What do the lines from the top of the data through the line with "## 1. T to Y at position 52" say? Quote them exactly and include both ends.

──────── Data ────────

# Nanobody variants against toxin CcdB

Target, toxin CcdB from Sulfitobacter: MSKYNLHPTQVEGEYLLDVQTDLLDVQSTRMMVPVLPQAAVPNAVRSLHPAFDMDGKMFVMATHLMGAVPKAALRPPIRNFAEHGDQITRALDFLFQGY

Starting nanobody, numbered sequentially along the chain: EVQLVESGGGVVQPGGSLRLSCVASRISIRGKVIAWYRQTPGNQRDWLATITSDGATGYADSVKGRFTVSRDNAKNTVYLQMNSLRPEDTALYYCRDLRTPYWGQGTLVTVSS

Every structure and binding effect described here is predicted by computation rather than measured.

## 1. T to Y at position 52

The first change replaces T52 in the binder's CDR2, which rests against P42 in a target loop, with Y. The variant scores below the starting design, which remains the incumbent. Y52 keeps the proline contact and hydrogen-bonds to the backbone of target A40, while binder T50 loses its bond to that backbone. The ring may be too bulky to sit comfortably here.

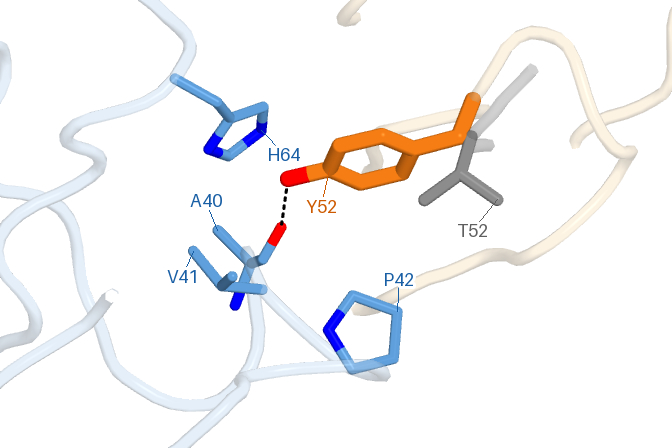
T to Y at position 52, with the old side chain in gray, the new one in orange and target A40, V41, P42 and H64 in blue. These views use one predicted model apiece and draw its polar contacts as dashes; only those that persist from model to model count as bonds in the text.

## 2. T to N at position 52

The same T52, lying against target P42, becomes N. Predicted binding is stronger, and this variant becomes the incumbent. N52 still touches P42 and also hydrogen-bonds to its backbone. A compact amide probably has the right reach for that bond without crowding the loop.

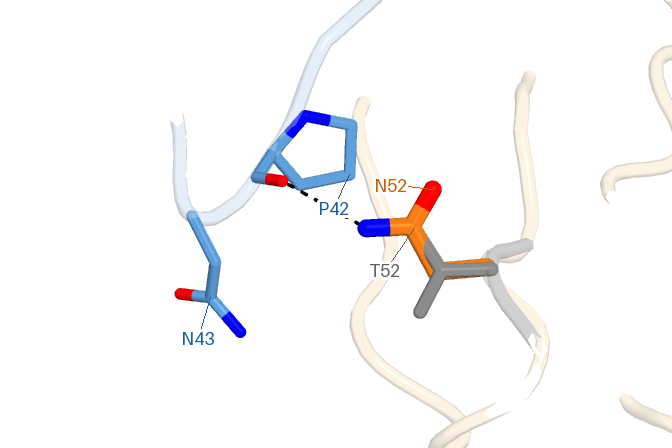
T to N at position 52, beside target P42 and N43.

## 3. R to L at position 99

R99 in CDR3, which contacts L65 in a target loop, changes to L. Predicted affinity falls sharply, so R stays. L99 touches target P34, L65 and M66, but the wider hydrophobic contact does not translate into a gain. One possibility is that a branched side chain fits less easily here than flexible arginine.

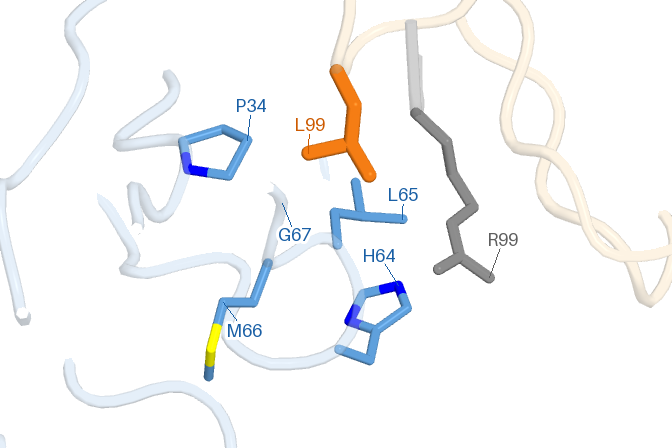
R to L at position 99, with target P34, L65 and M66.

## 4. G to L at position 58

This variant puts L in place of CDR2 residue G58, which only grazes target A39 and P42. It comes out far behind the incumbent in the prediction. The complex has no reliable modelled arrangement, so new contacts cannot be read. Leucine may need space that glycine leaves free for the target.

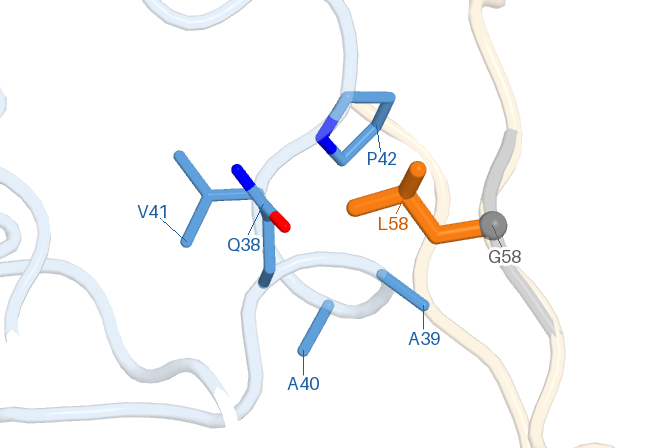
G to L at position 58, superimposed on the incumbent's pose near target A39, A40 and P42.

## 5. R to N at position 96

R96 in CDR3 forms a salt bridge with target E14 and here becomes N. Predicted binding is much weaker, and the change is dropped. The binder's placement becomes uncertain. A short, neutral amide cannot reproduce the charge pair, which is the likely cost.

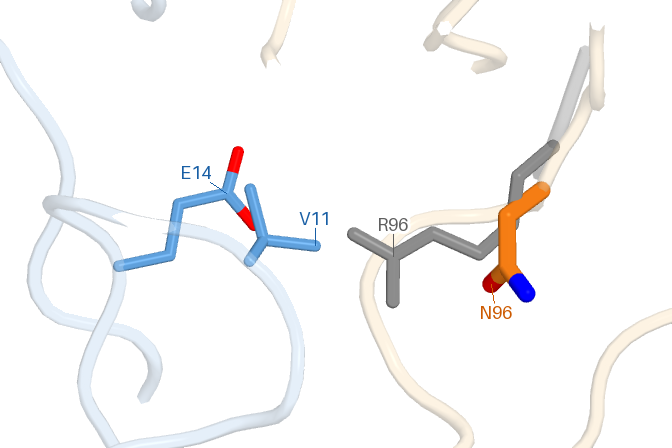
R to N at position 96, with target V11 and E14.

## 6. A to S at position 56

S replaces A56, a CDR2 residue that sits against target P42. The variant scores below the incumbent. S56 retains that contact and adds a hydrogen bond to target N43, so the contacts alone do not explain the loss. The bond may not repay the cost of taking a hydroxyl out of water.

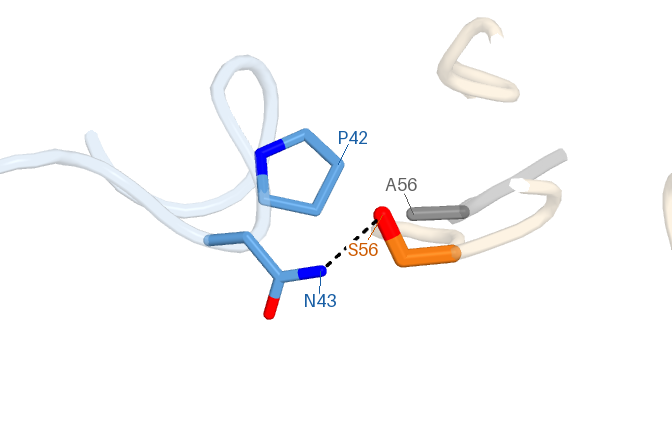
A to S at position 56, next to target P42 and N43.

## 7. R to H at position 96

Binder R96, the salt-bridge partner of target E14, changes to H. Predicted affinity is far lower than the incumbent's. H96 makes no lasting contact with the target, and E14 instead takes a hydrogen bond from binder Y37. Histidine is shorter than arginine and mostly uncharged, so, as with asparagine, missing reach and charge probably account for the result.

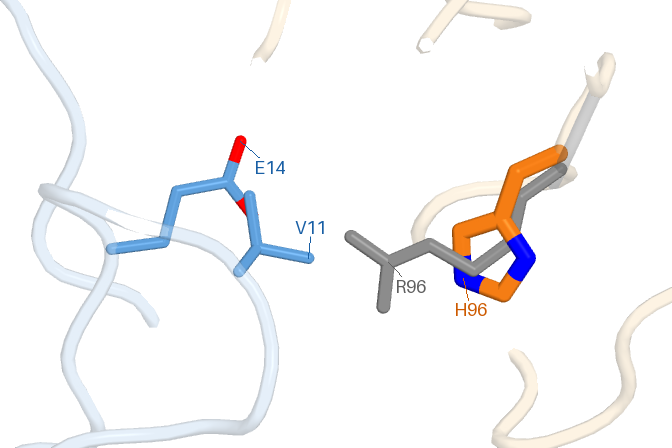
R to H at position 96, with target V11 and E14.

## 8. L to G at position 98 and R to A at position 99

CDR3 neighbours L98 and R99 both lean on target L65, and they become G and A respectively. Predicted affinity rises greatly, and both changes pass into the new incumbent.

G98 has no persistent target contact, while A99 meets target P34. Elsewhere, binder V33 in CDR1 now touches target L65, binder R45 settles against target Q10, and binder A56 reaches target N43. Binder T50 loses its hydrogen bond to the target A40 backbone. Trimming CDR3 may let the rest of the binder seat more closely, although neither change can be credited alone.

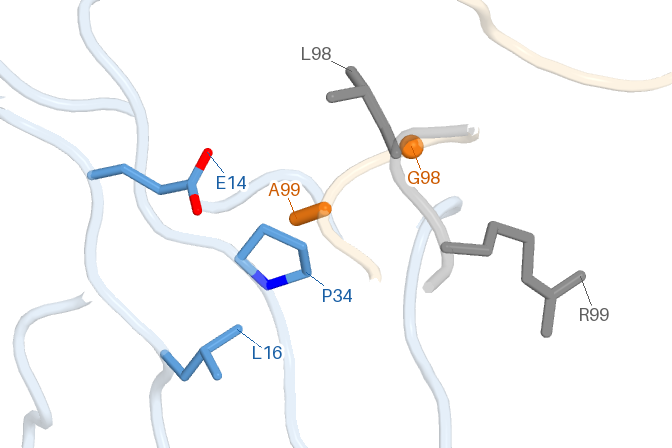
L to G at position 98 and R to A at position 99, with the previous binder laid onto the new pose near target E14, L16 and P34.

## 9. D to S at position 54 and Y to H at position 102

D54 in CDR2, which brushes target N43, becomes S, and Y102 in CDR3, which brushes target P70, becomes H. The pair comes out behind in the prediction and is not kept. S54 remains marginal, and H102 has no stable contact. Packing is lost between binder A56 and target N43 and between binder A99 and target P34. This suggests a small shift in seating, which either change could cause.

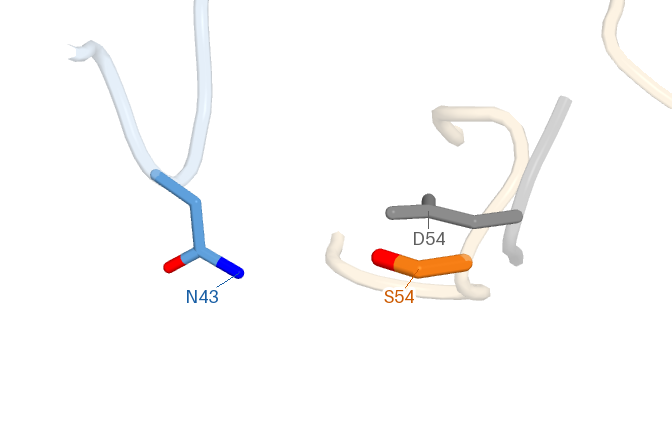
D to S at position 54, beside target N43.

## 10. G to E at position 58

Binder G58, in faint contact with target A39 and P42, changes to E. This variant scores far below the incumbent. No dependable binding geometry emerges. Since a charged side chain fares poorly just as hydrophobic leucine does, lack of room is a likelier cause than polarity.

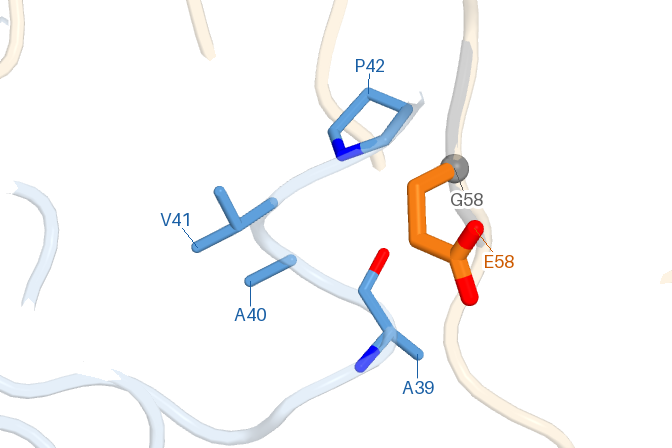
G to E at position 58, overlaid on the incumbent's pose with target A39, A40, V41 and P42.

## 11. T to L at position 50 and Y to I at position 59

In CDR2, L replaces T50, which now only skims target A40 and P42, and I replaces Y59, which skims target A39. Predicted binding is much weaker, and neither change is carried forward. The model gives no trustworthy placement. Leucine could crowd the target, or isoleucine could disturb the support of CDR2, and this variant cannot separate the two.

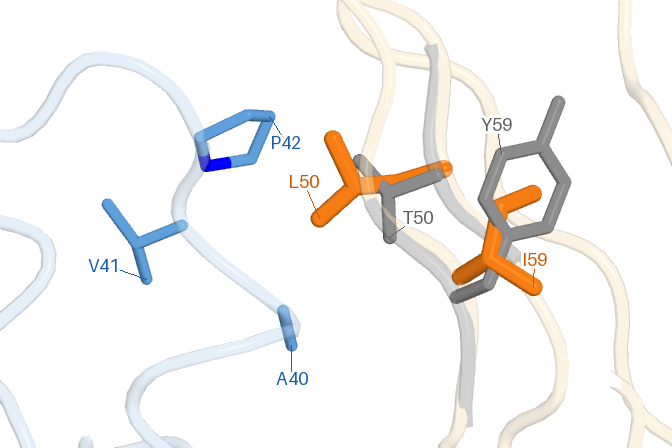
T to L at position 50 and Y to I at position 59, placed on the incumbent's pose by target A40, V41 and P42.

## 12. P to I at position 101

────────

Result of this exercise:
# Nanobody variants against toxin CcdB

Target, toxin CcdB from Sulfitobacter: MSKYNLHPTQVEGEYLLDVQTDLLDVQSTRMMVPVLPQAAVPNAVRSLHPAFDMDGKMFVMATHLMGAVPKAALRPPIRNFAEHGDQITRALDFLFQGY

Starting nanobody, numbered sequentially along the chain: EVQLVESGGGVVQPGGSLRLSCVASRISIRGKVIAWYRQTPGNQRDWLATITSDGATGYADSVKGRFTVSRDNAKNTVYLQMNSLRPEDTALYYCRDLRTPYWGQGTLVTVSS

Every structure and binding effect described here is predicted by computation rather than measured.

## 1. T to Y at position 52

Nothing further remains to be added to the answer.